[Records from a collection]
[Start of Attachment]

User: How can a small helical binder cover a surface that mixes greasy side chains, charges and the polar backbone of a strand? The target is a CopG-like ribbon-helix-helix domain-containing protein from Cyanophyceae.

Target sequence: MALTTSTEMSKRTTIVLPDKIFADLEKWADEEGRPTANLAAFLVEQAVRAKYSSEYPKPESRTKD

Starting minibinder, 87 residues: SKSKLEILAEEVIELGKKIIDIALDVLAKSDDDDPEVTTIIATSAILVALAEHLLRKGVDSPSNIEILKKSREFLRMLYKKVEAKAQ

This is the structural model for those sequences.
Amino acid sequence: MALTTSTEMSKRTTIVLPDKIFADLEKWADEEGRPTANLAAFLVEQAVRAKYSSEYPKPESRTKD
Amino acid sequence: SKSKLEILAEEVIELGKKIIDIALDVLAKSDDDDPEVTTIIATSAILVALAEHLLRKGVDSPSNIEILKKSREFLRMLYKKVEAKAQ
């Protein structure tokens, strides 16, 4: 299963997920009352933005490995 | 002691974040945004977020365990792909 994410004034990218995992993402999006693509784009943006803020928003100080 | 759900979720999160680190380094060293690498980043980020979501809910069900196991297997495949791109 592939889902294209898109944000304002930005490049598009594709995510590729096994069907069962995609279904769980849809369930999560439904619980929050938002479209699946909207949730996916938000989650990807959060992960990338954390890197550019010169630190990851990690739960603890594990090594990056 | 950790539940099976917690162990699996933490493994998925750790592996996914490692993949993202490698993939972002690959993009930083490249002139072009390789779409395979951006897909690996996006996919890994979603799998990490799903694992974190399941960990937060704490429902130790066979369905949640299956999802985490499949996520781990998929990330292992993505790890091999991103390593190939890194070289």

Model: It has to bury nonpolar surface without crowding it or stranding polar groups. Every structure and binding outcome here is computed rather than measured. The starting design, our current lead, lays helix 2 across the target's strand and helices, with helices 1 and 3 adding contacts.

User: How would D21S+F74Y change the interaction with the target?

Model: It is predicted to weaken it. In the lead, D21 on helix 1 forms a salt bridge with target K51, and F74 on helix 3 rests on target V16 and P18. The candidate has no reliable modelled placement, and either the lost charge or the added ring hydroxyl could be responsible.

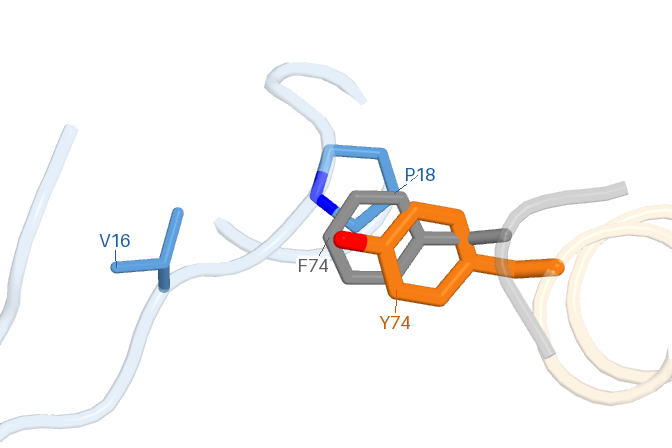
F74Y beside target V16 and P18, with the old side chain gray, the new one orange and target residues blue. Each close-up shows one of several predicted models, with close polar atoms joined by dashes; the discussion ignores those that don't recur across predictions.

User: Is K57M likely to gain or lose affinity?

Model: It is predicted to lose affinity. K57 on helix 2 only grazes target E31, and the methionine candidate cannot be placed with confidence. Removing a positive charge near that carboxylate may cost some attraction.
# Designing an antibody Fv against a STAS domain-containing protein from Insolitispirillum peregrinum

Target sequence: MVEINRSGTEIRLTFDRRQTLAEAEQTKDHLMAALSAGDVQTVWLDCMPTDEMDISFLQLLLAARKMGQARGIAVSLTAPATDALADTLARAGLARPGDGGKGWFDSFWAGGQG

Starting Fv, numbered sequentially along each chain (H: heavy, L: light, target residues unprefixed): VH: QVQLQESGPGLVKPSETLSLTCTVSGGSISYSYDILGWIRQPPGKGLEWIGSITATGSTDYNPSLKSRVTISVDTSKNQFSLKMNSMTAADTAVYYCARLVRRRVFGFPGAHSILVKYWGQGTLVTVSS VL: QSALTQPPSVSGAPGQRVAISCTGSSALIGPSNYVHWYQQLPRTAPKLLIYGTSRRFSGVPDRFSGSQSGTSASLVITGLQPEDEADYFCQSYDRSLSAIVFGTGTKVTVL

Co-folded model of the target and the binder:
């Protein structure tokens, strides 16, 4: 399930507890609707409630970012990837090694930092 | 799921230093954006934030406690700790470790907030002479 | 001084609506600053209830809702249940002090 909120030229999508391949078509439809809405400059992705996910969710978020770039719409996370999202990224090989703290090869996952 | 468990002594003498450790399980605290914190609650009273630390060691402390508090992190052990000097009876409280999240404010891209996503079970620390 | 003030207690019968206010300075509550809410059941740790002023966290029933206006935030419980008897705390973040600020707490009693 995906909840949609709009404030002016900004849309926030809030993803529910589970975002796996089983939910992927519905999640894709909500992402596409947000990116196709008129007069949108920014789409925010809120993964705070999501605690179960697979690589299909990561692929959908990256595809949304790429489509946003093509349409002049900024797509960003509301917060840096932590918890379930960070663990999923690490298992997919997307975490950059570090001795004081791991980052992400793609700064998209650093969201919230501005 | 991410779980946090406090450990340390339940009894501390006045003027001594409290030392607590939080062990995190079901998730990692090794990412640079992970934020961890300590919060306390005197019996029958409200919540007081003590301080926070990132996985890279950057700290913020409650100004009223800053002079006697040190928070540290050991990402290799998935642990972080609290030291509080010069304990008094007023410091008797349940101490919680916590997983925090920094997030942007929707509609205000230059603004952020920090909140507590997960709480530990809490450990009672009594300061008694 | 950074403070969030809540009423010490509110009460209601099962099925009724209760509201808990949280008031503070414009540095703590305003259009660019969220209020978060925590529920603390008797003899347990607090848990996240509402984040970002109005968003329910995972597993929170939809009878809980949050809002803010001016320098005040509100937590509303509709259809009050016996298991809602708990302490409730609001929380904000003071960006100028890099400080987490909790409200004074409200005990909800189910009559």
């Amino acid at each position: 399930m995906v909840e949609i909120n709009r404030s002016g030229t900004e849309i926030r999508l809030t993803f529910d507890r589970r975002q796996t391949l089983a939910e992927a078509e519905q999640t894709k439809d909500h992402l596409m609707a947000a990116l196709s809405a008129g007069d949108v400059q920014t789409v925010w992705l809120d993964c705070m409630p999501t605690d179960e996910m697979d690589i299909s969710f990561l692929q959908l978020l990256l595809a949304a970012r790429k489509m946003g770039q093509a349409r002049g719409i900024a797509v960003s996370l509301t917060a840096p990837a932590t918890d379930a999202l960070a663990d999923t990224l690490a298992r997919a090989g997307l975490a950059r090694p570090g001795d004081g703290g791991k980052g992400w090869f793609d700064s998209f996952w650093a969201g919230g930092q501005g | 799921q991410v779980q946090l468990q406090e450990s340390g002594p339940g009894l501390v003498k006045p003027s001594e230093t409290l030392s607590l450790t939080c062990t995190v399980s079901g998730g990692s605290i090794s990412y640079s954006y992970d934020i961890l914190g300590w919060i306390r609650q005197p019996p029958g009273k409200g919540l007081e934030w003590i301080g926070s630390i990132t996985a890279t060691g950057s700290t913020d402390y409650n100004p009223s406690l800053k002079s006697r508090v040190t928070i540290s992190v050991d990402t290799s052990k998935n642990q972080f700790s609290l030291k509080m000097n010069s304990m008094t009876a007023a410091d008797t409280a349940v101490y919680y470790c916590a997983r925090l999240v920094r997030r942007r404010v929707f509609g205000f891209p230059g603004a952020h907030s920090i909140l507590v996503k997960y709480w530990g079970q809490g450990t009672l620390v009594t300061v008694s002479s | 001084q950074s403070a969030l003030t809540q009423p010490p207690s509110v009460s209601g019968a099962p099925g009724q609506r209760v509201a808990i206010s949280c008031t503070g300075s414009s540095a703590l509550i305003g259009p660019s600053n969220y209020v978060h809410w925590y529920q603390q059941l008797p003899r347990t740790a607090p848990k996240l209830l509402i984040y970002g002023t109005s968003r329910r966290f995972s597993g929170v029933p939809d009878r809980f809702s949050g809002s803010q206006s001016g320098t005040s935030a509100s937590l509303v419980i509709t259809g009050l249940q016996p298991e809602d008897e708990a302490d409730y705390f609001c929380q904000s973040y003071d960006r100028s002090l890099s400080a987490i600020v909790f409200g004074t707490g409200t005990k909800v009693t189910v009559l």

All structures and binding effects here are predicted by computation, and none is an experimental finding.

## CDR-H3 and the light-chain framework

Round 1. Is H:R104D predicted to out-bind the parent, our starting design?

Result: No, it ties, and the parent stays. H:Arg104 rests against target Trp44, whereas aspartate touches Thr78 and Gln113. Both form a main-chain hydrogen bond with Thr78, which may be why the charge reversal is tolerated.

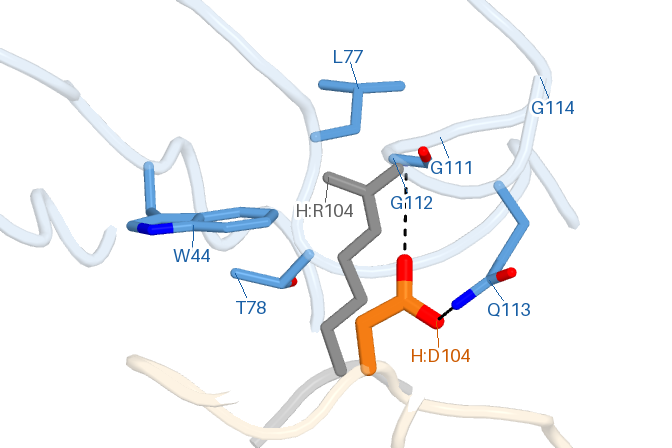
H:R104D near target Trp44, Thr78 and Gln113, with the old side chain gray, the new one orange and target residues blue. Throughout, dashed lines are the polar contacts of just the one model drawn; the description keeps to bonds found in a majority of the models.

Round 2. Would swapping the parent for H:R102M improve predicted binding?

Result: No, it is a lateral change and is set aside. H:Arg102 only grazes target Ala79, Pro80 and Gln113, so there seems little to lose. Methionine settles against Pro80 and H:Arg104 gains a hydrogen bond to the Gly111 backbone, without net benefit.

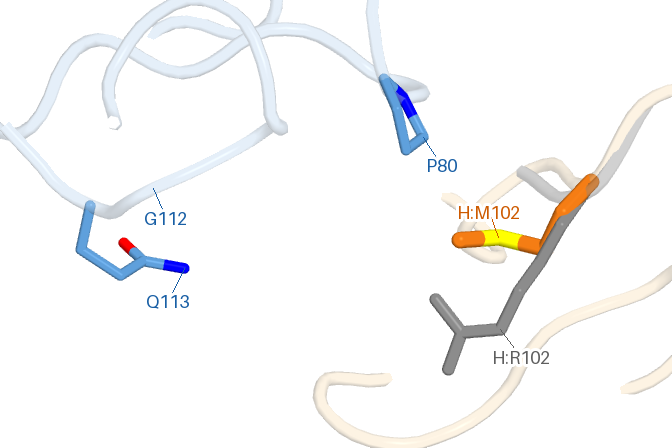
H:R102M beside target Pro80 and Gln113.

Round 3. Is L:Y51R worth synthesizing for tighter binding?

[End of Attachment]

PROBLEM TO WORK ON
Using the entries above, reproduce word for word only the lines from the one that contains "Result: No, it is" to the one that contains "H:R102M beside target Pro80 and Gln113.", both ends included, and drop every picture.

ANSWER BOX
Result: No, it is a lateral change and is set aside. H:Arg102 only grazes target Ala79, Pro80 and Gln113, so there seems little to lose. Methionine settles against Pro80 and H:Arg104 gains a hydrogen bond to the Gly111 backbone, without net benefit.

H:R102M beside target Pro80 and Gln113.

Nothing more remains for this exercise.